Weeks later, the team at JPED got word from that injured service member: his belongings were in perfect order, but he was missing a special item: his lucky cigarette. Scenarios like this are the source of a common saying at JPED: "if you do a job 99 percent correct, you fail."

The man who makes sure that each job gets done 100 percent correctly is Nelson Delgado, the operations management specialist at JPED. His responsibility is to manage the processing of personal effects, ensuring they travel from the battlefield to the arms of an awaiting recipient in a timely manner. For Delgado, a former Army first sergeant, the motivation is more than simply meeting a deadline.

"I have been where these [service members] have been; I have seen what they have gone through overseas. I see the man or woman behind every case we get," said Delgado. "I also know that their family is waiting to be reunited with a part of them; I do not tolerate making that family wait."

Delgado has managed the JPED operation before it was known as such.
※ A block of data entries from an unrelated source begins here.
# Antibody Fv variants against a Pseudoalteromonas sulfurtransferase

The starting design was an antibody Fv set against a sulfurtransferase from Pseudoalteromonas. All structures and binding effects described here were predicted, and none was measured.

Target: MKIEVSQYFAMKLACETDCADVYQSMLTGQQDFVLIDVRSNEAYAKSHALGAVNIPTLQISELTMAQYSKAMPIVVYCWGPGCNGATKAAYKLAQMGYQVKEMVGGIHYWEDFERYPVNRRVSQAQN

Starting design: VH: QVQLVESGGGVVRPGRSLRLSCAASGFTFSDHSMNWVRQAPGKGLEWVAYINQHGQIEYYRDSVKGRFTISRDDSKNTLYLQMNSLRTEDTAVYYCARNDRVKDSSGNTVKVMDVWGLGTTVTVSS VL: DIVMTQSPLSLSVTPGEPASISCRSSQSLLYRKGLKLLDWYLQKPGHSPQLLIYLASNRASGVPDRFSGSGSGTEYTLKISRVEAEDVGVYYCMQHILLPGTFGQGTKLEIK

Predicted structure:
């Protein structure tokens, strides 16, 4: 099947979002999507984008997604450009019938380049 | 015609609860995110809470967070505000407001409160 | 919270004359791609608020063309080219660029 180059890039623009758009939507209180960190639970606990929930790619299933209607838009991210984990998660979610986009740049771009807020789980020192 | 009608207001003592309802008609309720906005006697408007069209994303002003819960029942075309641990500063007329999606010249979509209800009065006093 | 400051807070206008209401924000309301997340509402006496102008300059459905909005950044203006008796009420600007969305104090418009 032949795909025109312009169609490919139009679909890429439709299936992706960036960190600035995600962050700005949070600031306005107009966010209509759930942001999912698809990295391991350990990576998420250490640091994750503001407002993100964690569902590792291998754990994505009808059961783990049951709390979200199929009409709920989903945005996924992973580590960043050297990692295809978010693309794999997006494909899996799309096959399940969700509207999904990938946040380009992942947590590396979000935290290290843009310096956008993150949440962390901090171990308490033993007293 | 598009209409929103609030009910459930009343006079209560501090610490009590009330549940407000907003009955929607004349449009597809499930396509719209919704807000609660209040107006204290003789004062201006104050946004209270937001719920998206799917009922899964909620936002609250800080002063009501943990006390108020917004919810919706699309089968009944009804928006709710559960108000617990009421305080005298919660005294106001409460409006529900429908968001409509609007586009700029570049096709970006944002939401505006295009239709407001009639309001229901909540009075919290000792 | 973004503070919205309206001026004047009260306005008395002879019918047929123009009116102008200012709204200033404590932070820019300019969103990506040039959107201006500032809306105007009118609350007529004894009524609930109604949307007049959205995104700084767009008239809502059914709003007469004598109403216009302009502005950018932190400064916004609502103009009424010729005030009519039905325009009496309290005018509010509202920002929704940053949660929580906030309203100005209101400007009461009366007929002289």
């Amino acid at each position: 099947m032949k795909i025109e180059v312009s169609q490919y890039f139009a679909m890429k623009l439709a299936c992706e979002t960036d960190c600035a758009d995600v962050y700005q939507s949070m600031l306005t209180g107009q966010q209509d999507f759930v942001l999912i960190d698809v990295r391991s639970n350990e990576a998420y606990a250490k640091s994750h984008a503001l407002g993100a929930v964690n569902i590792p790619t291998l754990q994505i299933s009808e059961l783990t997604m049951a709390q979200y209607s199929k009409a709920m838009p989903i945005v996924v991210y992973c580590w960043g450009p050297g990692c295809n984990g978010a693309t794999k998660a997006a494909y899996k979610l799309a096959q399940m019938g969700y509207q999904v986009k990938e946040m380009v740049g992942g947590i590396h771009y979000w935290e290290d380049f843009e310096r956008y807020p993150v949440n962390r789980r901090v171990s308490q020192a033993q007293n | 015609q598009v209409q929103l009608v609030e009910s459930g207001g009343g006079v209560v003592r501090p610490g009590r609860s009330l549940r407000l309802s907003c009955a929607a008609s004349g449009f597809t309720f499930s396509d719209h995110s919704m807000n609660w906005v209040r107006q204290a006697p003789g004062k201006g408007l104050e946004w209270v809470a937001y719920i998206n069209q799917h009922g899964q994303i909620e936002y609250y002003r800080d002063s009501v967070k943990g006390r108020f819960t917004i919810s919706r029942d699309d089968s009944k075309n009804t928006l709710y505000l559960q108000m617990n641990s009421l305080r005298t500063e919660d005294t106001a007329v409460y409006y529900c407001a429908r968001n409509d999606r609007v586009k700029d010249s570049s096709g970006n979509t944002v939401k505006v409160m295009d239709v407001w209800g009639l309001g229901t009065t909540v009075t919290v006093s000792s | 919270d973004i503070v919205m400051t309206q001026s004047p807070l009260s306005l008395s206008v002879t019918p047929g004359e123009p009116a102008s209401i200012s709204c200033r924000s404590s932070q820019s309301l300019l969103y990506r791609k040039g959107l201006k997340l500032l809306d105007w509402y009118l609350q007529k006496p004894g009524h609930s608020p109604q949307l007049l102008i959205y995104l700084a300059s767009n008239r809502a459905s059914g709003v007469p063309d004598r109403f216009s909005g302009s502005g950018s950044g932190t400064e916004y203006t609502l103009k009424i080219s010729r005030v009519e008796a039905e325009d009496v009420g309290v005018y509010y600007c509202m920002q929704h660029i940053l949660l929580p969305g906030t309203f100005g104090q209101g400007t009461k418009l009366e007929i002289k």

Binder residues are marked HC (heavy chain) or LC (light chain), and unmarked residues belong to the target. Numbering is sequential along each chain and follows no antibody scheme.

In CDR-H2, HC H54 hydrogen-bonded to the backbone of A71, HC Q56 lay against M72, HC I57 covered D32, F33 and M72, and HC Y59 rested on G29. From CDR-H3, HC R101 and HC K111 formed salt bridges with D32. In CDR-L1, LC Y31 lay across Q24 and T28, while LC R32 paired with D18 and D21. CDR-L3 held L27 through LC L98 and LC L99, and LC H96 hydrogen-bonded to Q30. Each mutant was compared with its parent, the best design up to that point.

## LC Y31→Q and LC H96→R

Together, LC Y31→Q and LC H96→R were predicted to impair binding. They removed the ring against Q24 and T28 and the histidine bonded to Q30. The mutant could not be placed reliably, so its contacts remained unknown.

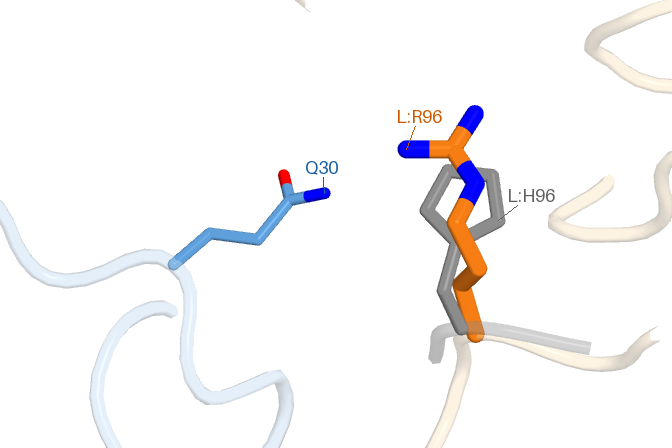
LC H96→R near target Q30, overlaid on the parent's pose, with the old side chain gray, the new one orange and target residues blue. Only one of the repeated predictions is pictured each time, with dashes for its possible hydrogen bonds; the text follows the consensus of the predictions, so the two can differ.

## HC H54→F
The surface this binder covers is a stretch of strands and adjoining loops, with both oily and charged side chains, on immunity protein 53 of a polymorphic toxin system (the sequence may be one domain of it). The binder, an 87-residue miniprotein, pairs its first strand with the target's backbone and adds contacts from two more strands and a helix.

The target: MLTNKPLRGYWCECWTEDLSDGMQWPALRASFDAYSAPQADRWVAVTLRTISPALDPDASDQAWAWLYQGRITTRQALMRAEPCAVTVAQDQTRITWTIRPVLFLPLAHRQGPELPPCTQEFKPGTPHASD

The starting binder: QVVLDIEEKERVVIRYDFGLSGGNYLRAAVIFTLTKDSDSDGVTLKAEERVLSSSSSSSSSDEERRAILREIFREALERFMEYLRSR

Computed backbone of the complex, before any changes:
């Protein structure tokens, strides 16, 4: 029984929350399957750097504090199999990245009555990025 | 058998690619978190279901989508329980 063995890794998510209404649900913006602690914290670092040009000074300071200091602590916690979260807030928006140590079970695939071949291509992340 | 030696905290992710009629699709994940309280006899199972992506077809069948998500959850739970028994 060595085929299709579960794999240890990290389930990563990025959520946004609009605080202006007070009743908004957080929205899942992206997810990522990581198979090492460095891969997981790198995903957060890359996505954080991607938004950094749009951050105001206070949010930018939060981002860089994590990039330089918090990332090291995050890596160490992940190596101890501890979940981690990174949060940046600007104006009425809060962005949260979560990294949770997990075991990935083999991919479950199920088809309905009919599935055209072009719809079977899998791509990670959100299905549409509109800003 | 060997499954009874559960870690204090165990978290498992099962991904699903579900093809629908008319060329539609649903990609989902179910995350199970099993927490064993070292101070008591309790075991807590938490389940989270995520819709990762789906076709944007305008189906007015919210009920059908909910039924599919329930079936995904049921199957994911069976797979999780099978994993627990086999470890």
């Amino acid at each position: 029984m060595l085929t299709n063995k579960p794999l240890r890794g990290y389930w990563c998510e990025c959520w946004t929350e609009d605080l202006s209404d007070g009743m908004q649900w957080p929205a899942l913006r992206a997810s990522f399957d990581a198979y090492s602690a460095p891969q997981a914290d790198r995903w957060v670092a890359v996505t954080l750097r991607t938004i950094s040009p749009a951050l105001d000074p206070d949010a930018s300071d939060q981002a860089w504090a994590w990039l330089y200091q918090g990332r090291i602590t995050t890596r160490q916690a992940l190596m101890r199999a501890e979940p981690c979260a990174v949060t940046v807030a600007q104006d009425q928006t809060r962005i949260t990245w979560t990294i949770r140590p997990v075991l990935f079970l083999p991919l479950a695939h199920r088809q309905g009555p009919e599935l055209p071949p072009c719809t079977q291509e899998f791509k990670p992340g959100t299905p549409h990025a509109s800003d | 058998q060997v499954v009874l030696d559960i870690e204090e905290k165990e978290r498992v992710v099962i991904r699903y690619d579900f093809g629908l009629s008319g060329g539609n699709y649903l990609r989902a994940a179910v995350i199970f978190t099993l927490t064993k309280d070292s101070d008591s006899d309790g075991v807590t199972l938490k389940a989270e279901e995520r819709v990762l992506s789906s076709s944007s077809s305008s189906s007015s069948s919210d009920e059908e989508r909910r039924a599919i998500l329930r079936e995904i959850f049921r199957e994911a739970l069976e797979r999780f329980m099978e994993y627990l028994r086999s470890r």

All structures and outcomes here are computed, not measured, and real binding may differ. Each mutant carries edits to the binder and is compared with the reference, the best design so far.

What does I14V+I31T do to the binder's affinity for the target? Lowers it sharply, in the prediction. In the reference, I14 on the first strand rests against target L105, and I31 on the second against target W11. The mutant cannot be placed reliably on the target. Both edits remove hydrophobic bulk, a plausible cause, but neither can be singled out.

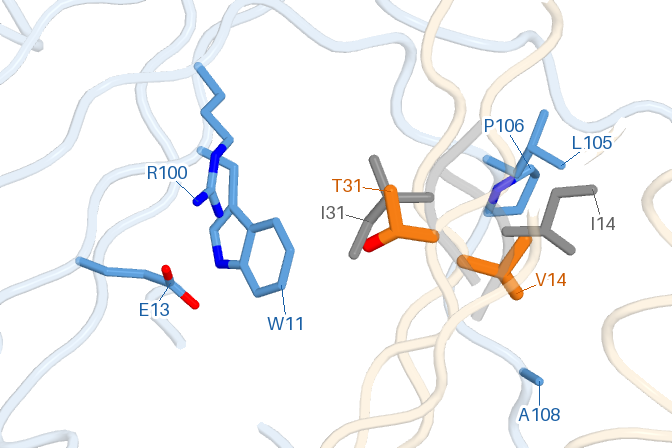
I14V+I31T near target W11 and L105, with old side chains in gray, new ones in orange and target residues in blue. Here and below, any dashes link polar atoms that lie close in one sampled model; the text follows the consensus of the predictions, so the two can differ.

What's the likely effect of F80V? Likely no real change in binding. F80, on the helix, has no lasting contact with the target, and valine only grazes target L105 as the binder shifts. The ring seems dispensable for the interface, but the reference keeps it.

The facility evolved from an ad hoc effects-processing operation at Fort Myer, Va., into a dedicated warehouse at Aberdeen Proving Ground, Md., in 2003. Delgado joined the organization in 2004. Under his supervision, the timeliness in which personal effects are processed - initially encumbered by unfavorable facility layout and an unfamiliar mission - started to improve.

His team at JPED began experimenting with different storage cases and alternate physical layouts. What once encompassed three different buildings came under one roof. Processing lines were collocated near receiving areas, and manned by a staff whose on-the-job experience was continually increasing. Beside safety hazards, all items - including cigarette butts - were processed and sent home. The results reflected the effort.

"What would take maybe 45 days back in 2003 now takes us approximately three days," said Delgado. "We were writing the standard operating procedures for JPED only a few years ago. This is a mission that has no other model to follow worldwide; we are the first."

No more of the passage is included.